◆ **Work instructions**
If a line in the listing below contains "model", return that line.

◆ **Information provided**
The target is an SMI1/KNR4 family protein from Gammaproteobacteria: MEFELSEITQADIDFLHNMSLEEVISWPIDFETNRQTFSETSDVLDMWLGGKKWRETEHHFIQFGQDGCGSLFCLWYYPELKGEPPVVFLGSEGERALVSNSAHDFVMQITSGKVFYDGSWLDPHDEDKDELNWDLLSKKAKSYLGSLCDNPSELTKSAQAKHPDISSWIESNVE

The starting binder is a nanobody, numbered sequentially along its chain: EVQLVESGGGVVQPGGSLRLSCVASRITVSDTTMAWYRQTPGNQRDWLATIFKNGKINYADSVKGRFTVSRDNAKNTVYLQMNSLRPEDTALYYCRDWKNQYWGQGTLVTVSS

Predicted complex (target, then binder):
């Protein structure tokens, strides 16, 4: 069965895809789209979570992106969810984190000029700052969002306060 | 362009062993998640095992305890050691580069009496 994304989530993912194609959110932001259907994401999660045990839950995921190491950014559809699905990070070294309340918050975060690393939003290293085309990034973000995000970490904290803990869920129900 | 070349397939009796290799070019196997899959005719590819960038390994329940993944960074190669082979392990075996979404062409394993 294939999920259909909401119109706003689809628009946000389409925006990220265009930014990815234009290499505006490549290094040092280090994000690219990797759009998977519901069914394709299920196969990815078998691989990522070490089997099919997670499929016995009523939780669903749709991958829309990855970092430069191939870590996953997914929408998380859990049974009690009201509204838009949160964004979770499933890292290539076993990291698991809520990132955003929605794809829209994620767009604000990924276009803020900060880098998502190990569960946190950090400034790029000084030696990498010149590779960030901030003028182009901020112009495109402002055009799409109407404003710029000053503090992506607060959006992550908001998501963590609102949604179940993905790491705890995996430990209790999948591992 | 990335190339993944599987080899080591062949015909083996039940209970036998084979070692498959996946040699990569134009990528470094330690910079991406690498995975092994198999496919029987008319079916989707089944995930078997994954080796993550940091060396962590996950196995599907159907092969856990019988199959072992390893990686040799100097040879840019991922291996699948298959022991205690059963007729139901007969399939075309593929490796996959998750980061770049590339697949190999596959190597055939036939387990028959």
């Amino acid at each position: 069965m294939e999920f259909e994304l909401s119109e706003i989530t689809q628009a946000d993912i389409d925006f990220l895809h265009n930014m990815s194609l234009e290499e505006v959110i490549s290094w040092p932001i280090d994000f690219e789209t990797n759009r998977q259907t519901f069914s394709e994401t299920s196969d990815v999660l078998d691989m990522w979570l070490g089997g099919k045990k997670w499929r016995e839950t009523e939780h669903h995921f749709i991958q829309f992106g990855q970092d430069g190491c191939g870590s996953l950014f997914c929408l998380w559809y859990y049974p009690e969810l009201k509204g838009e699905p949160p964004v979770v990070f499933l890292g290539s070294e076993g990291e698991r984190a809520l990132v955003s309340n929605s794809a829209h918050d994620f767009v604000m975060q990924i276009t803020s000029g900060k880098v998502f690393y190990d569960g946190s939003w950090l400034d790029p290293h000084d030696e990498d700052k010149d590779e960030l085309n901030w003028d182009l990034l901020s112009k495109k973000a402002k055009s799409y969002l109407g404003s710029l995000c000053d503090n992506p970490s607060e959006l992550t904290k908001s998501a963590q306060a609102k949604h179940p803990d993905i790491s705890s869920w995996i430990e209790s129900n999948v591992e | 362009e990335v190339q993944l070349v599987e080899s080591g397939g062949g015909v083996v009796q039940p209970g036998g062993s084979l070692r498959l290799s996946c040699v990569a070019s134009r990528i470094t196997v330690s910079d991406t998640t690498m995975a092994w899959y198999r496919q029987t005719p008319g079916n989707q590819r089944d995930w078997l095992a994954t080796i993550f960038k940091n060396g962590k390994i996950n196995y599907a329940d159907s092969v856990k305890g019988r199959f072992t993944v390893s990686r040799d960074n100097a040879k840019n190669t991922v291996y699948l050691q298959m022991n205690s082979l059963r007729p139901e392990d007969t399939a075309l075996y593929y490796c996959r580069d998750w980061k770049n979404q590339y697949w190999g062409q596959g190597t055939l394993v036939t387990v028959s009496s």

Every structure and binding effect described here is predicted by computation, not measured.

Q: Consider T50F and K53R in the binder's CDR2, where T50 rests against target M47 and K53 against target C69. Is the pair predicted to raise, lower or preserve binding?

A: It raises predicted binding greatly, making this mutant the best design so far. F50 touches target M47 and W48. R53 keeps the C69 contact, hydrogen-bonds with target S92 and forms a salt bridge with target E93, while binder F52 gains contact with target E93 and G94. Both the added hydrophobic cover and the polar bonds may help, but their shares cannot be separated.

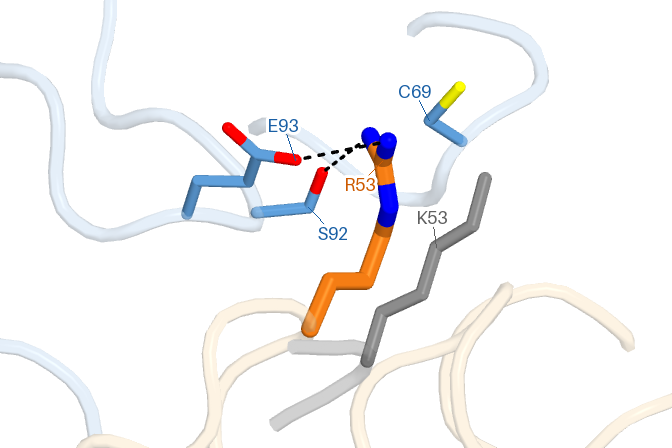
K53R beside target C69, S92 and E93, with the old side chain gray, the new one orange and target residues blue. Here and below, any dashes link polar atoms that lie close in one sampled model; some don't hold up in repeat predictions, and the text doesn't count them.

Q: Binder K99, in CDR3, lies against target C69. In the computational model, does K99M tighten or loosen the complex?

◆ **Exercise response**
K53R beside target C69, S92 and E93, with the old side chain gray, the new one orange and target residues blue. Here and below, any dashes link polar atoms that lie close in one sampled model; some don't hold up in repeat predictions, and the text doesn't count them.
Q: Binder K99, in CDR3, lies against target C69. In the computational model, does K99M tighten or loosen the complex?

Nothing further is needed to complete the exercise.